**Exercise:** In the entries below, find the lines with the word "before" and copy them.

Stored items from a collection

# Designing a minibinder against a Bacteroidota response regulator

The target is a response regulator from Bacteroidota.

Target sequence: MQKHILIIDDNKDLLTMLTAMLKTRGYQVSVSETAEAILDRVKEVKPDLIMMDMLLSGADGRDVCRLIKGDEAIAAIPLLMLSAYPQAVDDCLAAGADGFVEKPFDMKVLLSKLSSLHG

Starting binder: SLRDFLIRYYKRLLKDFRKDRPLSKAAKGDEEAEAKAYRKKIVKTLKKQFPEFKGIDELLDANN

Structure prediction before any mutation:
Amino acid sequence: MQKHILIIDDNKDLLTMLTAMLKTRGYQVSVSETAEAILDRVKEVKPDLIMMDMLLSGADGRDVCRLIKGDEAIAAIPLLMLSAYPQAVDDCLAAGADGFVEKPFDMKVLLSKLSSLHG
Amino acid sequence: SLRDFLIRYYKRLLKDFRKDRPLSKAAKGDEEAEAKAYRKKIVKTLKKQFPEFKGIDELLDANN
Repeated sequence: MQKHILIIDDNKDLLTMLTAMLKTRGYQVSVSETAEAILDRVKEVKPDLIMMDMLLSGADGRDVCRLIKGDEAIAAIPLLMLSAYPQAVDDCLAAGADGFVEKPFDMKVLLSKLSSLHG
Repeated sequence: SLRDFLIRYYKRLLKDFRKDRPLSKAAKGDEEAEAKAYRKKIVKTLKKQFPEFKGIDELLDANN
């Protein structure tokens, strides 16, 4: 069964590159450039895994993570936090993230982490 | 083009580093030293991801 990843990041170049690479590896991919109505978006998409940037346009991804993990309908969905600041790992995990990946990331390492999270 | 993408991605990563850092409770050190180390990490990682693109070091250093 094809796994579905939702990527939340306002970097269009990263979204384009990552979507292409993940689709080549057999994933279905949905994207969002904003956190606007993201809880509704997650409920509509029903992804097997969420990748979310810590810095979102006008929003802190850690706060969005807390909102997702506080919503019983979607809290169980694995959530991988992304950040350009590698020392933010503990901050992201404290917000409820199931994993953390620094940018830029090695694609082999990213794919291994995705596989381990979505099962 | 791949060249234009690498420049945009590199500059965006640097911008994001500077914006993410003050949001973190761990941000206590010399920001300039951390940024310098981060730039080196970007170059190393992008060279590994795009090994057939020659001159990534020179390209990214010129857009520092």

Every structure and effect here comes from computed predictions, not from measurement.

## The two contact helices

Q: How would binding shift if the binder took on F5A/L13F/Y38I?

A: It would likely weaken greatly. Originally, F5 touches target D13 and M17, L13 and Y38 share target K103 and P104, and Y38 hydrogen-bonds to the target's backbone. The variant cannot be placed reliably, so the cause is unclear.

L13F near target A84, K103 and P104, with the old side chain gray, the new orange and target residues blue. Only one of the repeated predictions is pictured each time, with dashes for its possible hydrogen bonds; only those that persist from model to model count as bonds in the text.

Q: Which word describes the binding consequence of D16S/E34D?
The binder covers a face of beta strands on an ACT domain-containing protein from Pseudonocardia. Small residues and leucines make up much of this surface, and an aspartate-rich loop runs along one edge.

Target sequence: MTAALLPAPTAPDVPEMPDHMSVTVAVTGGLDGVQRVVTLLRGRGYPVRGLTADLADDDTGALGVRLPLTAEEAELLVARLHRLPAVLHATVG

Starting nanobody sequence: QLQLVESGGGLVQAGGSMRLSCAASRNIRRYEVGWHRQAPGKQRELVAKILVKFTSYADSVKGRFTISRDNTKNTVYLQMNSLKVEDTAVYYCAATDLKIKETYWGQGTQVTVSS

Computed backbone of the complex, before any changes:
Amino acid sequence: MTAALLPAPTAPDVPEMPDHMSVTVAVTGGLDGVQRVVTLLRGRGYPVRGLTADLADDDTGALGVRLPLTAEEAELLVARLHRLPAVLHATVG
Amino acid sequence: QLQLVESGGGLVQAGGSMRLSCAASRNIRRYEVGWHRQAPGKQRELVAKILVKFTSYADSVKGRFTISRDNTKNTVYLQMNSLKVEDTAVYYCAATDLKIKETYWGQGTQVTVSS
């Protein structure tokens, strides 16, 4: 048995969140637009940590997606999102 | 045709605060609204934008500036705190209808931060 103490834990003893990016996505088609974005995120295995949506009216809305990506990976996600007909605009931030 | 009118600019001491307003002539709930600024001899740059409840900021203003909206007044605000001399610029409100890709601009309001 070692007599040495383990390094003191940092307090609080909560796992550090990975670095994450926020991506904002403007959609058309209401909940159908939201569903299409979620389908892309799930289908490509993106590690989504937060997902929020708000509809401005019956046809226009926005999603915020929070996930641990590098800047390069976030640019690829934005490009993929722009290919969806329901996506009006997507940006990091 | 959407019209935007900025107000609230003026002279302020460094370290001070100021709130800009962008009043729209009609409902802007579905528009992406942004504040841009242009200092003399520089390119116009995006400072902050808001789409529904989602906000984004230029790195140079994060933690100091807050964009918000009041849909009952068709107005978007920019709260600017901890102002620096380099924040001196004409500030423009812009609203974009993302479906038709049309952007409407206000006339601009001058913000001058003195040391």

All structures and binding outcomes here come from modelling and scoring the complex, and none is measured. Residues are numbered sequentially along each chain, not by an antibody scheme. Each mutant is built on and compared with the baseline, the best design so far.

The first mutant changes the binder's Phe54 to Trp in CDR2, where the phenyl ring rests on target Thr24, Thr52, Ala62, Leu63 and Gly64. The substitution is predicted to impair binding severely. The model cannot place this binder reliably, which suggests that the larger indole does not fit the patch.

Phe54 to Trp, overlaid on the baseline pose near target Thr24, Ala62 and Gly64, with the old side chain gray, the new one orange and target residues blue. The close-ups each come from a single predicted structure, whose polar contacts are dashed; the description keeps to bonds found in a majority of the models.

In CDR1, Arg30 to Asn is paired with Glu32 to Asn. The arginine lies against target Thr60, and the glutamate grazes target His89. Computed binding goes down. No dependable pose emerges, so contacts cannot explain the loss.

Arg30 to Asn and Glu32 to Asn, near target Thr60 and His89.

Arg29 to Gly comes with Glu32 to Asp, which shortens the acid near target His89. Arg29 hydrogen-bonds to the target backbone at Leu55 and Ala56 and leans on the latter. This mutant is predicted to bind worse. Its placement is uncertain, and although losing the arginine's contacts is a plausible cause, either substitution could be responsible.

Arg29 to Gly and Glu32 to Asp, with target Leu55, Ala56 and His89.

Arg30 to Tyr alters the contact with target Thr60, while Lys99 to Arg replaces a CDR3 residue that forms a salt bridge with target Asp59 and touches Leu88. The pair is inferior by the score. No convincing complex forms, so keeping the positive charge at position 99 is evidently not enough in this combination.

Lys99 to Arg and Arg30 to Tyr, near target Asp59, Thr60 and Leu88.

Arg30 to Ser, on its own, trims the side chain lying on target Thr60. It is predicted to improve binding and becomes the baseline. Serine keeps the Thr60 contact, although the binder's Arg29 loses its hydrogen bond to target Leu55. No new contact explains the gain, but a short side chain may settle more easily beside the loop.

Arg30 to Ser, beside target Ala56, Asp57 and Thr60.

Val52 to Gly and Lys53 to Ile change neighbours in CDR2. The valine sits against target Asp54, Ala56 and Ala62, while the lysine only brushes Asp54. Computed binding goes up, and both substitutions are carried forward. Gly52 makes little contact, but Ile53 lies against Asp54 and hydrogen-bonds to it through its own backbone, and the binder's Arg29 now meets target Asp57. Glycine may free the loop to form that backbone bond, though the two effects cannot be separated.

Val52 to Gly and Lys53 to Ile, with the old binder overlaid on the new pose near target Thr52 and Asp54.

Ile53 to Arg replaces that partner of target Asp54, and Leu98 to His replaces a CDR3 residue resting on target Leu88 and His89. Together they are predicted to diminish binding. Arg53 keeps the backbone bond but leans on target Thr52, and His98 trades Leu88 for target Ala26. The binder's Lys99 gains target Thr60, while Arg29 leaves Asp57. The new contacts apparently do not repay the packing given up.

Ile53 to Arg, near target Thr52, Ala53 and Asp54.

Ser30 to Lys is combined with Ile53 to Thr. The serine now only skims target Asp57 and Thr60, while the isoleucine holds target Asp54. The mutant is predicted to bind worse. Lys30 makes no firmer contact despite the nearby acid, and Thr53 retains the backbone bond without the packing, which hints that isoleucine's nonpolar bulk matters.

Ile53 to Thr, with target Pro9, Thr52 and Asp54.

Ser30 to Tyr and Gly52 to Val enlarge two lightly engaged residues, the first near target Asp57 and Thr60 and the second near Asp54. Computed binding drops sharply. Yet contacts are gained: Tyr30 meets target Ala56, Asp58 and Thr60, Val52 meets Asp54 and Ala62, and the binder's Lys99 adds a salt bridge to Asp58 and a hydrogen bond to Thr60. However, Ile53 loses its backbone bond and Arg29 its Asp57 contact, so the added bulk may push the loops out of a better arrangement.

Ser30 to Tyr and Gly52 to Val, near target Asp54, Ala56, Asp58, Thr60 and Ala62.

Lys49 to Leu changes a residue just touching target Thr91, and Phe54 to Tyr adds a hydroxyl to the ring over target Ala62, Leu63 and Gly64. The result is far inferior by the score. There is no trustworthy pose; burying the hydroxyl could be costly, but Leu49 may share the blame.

**Solution for this task:**
Structure prediction before any mutation:
Computed backbone of the complex, before any changes:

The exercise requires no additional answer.